Data items

########################################

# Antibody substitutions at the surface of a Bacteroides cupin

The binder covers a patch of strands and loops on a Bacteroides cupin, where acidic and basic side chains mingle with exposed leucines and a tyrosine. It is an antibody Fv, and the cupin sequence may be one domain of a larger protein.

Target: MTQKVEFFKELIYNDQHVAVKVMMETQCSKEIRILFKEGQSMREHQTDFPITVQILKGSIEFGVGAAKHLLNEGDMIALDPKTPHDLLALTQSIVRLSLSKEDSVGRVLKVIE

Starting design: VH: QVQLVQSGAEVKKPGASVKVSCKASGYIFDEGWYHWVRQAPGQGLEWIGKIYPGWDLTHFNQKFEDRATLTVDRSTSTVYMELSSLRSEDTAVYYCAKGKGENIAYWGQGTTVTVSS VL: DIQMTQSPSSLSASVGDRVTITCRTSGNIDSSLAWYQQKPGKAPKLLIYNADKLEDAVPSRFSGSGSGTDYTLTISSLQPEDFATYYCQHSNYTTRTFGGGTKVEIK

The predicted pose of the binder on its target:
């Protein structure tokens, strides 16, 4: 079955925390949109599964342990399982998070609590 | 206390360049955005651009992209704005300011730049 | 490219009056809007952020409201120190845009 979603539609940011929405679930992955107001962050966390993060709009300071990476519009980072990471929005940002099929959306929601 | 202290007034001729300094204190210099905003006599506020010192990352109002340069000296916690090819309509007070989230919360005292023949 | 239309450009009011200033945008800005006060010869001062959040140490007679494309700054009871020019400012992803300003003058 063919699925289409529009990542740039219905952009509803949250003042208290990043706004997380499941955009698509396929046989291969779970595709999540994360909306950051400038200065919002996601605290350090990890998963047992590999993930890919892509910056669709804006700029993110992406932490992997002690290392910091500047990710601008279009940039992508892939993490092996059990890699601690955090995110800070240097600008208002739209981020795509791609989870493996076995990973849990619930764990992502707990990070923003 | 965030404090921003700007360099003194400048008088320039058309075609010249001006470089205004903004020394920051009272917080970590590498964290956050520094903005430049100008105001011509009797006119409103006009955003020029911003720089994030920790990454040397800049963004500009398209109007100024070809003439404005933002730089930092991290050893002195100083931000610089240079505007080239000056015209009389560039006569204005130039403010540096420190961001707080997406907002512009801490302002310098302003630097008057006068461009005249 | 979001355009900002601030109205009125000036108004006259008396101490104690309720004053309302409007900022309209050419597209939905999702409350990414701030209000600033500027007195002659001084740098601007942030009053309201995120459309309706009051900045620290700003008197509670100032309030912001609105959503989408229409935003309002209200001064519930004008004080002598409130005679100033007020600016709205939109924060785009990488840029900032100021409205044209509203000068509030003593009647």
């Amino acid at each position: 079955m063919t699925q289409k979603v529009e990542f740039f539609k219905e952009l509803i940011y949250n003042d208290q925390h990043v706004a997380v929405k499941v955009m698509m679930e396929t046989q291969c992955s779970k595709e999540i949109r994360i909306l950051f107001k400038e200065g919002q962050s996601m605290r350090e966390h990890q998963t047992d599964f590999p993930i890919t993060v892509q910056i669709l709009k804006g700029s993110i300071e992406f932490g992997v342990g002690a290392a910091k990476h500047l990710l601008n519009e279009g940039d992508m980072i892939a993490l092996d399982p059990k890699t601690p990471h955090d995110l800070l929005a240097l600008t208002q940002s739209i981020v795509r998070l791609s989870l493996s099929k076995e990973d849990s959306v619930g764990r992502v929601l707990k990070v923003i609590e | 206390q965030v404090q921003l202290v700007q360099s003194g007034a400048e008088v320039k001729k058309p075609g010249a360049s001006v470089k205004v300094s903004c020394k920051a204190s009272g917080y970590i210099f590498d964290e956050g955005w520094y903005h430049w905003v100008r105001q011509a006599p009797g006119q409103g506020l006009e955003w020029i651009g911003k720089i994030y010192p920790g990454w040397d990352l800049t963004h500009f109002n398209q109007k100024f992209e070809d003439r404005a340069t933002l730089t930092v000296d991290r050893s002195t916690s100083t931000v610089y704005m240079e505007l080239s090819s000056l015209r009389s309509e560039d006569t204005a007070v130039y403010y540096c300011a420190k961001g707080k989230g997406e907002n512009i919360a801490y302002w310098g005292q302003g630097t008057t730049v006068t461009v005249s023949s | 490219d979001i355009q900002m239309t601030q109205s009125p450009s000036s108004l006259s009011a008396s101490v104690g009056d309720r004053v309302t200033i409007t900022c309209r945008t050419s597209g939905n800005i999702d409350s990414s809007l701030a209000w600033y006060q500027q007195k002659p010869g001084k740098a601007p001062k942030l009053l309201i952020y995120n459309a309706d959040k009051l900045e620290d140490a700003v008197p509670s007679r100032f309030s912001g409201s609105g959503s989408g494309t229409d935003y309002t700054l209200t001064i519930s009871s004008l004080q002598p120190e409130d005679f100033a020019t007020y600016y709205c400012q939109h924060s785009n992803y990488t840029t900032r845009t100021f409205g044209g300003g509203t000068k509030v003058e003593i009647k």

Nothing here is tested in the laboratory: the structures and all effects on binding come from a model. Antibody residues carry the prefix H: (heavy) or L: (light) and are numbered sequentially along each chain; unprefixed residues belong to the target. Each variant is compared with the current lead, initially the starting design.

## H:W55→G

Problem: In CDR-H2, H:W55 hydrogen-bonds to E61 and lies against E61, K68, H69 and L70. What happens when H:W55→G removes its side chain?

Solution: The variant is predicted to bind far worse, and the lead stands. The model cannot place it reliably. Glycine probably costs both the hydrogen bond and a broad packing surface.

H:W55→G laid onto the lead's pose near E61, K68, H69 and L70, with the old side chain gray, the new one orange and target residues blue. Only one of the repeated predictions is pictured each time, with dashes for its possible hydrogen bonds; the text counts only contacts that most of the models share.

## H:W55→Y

########################################

Nothing in the records above may be left out; repeat them exactly.

TASK ANSWER —
# Antibody substitutions at the surface of a Bacteroides cupin

The binder covers a patch of strands and loops on a Bacteroides cupin, where acidic and basic side chains mingle with exposed leucines and a tyrosine. It is an antibody Fv, and the cupin sequence may be one domain of a larger protein.

Target: MTQKVEFFKELIYNDQHVAVKVMMETQCSKEIRILFKEGQSMREHQTDFPITVQILKGSIEFGVGAAKHLLNEGDMIALDPKTPHDLLALTQSIVRLSLSKEDSVGRVLKVIE

Starting design: VH: QVQLVQSGAEVKKPGASVKVSCKASGYIFDEGWYHWVRQAPGQGLEWIGKIYPGWDLTHFNQKFEDRATLTVDRSTSTVYMELSSLRSEDTAVYYCAKGKGENIAYWGQGTTVTVSS VL: DIQMTQSPSSLSASVGDRVTITCRTSGNIDSSLAWYQQKPGKAPKLLIYNADKLEDAVPSRFSGSGSGTDYTLTISSLQPEDFATYYCQHSNYTTRTFGGGTKVEIK

The predicted pose of the binder on its target:
């Protein structure tokens, strides 16, 4: 079955925390949109599964342990399982998070609590 | 206390360049955005651009992209704005300011730049 | 490219009056809007952020409201120190845009 979603539609940011929405679930992955107001962050966390993060709009300071990476519009980072990471929005940002099929959306929601 | 202290007034001729300094204190210099905003006599506020010192990352109002340069000296916690090819309509007070989230919360005292023949 | 239309450009009011200033945008800005006060010869001062959040140490007679494309700054009871020019400012992803300003003058 063919699925289409529009990542740039219905952009509803949250003042208290990043706004997380499941955009698509396929046989291969779970595709999540994360909306950051400038200065919002996601605290350090990890998963047992590999993930890919892509910056669709804006700029993110992406932490992997002690290392910091500047990710601008279009940039992508892939993490092996059990890699601690955090995110800070240097600008208002739209981020795509791609989870493996076995990973849990619930764990992502707990990070923003 | 965030404090921003700007360099003194400048008088320039058309075609010249001006470089205004903004020394920051009272917080970590590498964290956050520094903005430049100008105001011509009797006119409103006009955003020029911003720089994030920790990454040397800049963004500009398209109007100024070809003439404005933002730089930092991290050893002195100083931000610089240079505007080239000056015209009389560039006569204005130039403010540096420190961001707080997406907002512009801490302002310098302003630097008057006068461009005249 | 979001355009900002601030109205009125000036108004006259008396101490104690309720004053309302409007900022309209050419597209939905999702409350990414701030209000600033500027007195002659001084740098601007942030009053309201995120459309309706009051900045620290700003008197509670100032309030912001609105959503989408229409935003309002209200001064519930004008004080002598409130005679100033007020600016709205939109924060785009990488840029900032100021409205044209509203000068509030003593009647």
């Amino acid at each position: 079955m063919t699925q289409k979603v529009e990542f740039f539609k219905e952009l509803i940011y949250n003042d208290q925390h990043v706004a997380v929405k499941v955009m698509m679930e396929t046989q291969c992955s779970k595709e999540i949109r994360i909306l950051f107001k400038e200065g919002q962050s996601m605290r350090e966390h990890q998963t047992d599964f590999p993930i890919t993060v892509q910056i669709l709009k804006g700029s993110i300071e992406f932490g992997v342990g002690a290392a910091k990476h500047l990710l601008n519009e279009g940039d992508m980072i892939a993490l092996d399982p059990k890699t601690p990471h955090d995110l800070l929005a240097l600008t208002q940002s739209i981020v795509r998070l791609s989870l493996s099929k076995e990973d849990s959306v619930g764990r992502v929601l707990k990070v923003i609590e | 206390q965030v404090q921003l202290v700007q360099s003194g007034a400048e008088v320039k001729k058309p075609g010249a360049s001006v470089k205004v300094s903004c020394k920051a204190s009272g917080y970590i210099f590498d964290e956050g955005w520094y903005h430049w905003v100008r105001q011509a006599p009797g006119q409103g506020l006009e955003w020029i651009g911003k720089i994030y010192p920790g990454w040397d990352l800049t963004h500009f109002n398209q109007k100024f992209e070809d003439r404005a340069t933002l730089t930092v000296d991290r050893s002195t916690s100083t931000v610089y704005m240079e505007l080239s090819s000056l015209r009389s309509e560039d006569t204005a007070v130039y403010y540096c300011a420190k961001g707080k989230g997406e907002n512009i919360a801490y302002w310098g005292q302003g630097t008057t730049v006068t461009v005249s023949s | 490219d979001i355009q900002m239309t601030q109205s009125p450009s000036s108004l006259s009011a008396s101490v104690g009056d309720r004053v309302t200033i409007t900022c309209r945008t050419s597209g939905n800005i999702d409350s990414s809007l701030a209000w600033y006060q500027q007195k002659p010869g001084k740098a601007p001062k942030l009053l309201i952020y995120n459309a309706d959040k009051l900045e620290d140490a700003v008197p509670s007679r100032f309030s912001g409201s609105g959503s989408g494309t229409d935003y309002t700054l209200t001064i519930s009871s004008l004080q002598p120190e409130d005679f100033a020019t007020y600016y709205c400012q939109h924060s785009n992803y990488t840029t900032r845009t100021f409205g044209g300003g509203t000068k509030v003058e003593i009647k």

Nothing here is tested in the laboratory: the structures and all effects on binding come from a model. Antibody residues carry the prefix H: (heavy) or L: (light) and are numbered sequentially along each chain; unprefixed residues belong to the target. Each variant is compared with the current lead, initially the starting design.

## H:W55→G

Problem: In CDR-H2, H:W55 hydrogen-bonds to E61 and lies against E61, K68, H69 and L70. What happens when H:W55→G removes its side chain?

Solution: The variant is predicted to bind far worse, and the lead stands. The model cannot place it reliably. Glycine probably costs both the hydrogen bond and a broad packing surface.

H:W55→G laid onto the lead's pose near E61, K68, H69 and L70, with the old side chain gray, the new one orange and target residues blue. Only one of the repeated predictions is pictured each time, with dashes for its possible hydrogen bonds; the text counts only contacts that most of the models share.

## H:W55→Y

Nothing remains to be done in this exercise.